* [What to work on] Return, word for word, only the lines of the data below that lie between the line with "In silico complex, binder" and the line with "structure tokens, strides", those two lines included.
Materials provided Start Marker
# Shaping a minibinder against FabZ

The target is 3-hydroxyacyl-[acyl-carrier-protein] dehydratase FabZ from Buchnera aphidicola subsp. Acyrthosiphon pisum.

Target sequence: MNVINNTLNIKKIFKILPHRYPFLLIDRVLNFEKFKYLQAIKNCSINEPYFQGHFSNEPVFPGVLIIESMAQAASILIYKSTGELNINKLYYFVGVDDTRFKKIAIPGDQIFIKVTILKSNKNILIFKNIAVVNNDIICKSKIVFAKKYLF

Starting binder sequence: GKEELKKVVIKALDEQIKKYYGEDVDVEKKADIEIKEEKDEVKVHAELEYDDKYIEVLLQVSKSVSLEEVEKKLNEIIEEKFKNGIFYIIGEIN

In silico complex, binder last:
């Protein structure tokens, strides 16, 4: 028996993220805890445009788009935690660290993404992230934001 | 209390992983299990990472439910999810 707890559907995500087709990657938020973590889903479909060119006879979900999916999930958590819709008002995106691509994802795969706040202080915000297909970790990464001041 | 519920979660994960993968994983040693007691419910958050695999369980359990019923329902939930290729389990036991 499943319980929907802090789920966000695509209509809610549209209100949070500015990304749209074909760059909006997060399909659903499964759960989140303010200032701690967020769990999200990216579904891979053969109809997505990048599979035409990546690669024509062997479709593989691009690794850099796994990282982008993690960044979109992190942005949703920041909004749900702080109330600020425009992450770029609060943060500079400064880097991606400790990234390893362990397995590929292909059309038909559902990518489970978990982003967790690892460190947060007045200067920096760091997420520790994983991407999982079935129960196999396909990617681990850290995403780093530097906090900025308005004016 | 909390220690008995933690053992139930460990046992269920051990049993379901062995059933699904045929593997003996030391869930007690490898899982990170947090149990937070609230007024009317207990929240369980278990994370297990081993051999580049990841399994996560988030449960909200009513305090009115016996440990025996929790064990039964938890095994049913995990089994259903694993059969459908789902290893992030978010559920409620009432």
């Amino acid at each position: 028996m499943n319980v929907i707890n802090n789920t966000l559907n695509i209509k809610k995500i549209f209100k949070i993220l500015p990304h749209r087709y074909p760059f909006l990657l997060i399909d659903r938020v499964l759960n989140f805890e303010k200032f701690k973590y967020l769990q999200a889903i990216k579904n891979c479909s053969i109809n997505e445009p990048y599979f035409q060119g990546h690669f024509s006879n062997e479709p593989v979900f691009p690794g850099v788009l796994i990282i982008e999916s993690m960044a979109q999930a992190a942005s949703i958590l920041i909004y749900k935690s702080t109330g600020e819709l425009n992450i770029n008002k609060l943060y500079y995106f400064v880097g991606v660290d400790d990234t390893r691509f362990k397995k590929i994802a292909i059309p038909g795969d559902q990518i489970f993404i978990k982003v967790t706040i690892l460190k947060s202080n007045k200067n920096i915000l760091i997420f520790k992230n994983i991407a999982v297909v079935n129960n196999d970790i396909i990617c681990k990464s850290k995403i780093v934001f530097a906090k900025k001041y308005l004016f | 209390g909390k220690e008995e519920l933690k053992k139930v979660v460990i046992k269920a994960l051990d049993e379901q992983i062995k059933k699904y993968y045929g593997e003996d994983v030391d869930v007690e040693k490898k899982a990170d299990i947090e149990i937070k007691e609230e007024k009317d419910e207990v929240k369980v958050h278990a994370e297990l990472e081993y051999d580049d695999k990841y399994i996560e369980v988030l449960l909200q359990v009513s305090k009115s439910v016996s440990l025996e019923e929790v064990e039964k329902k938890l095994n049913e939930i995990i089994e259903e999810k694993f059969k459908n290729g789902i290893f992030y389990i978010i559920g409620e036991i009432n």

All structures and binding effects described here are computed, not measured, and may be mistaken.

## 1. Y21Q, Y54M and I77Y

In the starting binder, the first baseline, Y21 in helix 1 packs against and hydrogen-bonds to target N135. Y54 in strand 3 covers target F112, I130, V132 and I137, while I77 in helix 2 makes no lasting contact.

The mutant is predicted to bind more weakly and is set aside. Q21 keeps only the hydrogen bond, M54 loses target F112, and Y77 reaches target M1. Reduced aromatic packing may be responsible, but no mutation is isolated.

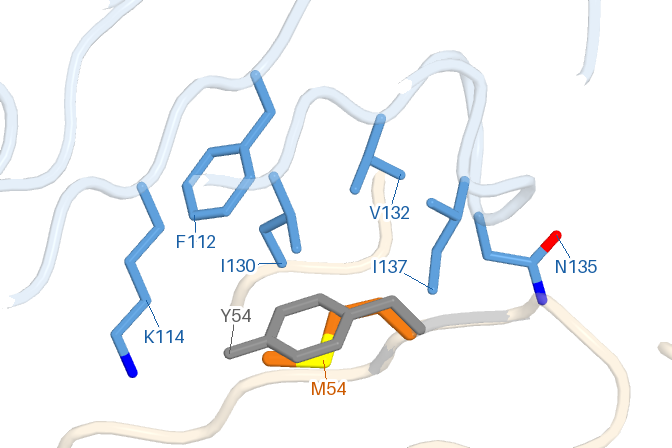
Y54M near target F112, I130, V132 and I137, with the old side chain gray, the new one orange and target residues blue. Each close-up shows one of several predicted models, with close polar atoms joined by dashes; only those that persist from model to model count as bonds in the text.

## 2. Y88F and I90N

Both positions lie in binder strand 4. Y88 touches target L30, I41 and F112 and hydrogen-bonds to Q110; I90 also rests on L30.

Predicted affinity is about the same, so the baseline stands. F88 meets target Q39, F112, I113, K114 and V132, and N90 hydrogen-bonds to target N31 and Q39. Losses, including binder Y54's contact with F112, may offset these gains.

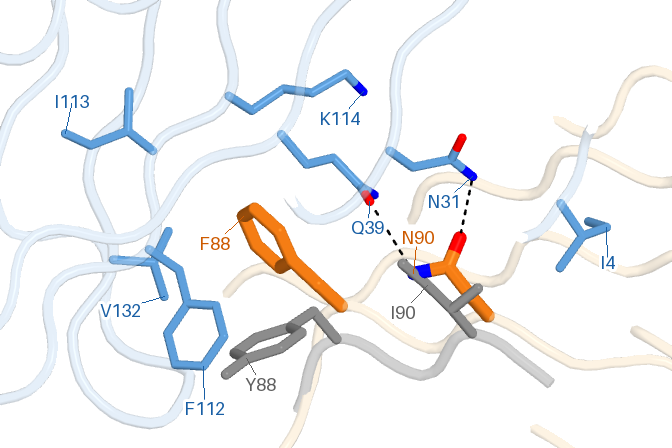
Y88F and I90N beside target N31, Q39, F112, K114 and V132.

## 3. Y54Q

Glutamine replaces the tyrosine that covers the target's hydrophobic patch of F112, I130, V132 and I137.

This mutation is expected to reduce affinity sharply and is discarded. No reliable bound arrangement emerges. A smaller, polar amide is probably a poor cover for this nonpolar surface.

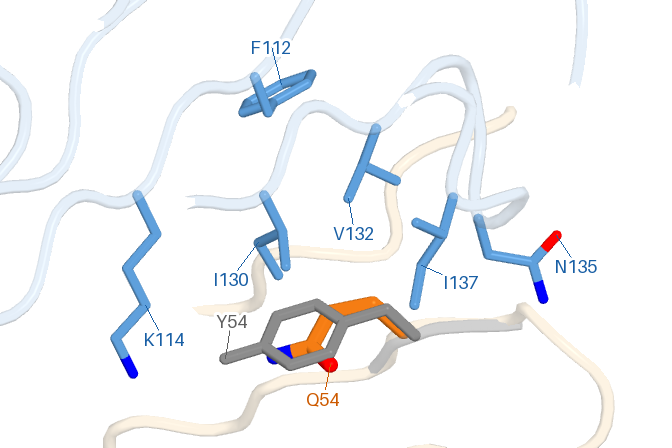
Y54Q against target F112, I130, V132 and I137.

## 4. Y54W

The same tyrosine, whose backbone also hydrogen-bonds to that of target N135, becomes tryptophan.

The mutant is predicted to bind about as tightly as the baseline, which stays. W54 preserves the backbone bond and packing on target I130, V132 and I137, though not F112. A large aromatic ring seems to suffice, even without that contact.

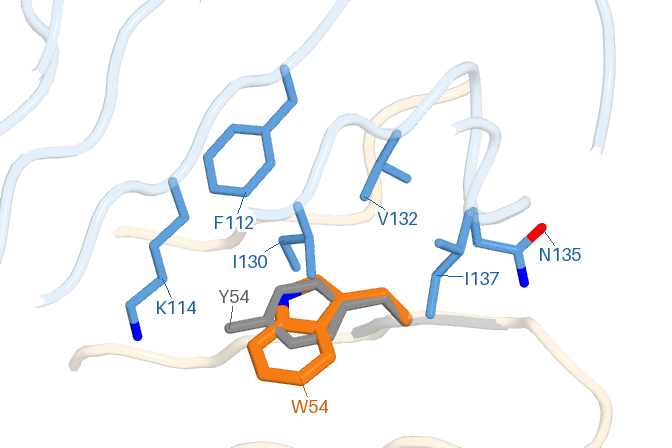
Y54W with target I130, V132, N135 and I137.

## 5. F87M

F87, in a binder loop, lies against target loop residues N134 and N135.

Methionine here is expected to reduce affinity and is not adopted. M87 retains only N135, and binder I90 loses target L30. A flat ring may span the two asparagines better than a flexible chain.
Materials provided End Marker
* [Solved exercise]
In silico complex, binder last:
């Protein structure tokens, strides 16, 4: 028996993220805890445009788009935690660290993404992230934001 | 209390992983299990990472439910999810 707890559907995500087709990657938020973590889903479909060119006879979900999916999930958590819709008002995106691509994802795969706040202080915000297909970790990464001041 | 519920979660994960993968994983040693007691419910958050695999369980359990019923329902939930290729389990036991 499943319980929907802090789920966000695509209509809610549209209100949070500015990304749209074909760059909006997060399909659903499964759960989140303010200032701690967020769990999200990216579904891979053969109809997505990048599979035409990546690669024509062997479709593989691009690794850099796994990282982008993690960044979109992190942005949703920041909004749900702080109330600020425009992450770029609060943060500079400064880097991606400790990234390893362990397995590929292909059309038909559902990518489970978990982003967790690892460190947060007045200067920096760091997420520790994983991407999982079935129960196999396909990617681990850290995403780093530097906090900025308005004016 | 909390220690008995933690053992139930460990046992269920051990049993379901062995059933699904045929593997003996030391869930007690490898899982990170947090149990937070609230007024009317207990929240369980278990994370297990081993051999580049990841399994996560988030449960909200009513305090009115016996440990025996929790064990039964938890095994049913995990089994259903694993059969459908789902290893992030978010559920409620009432």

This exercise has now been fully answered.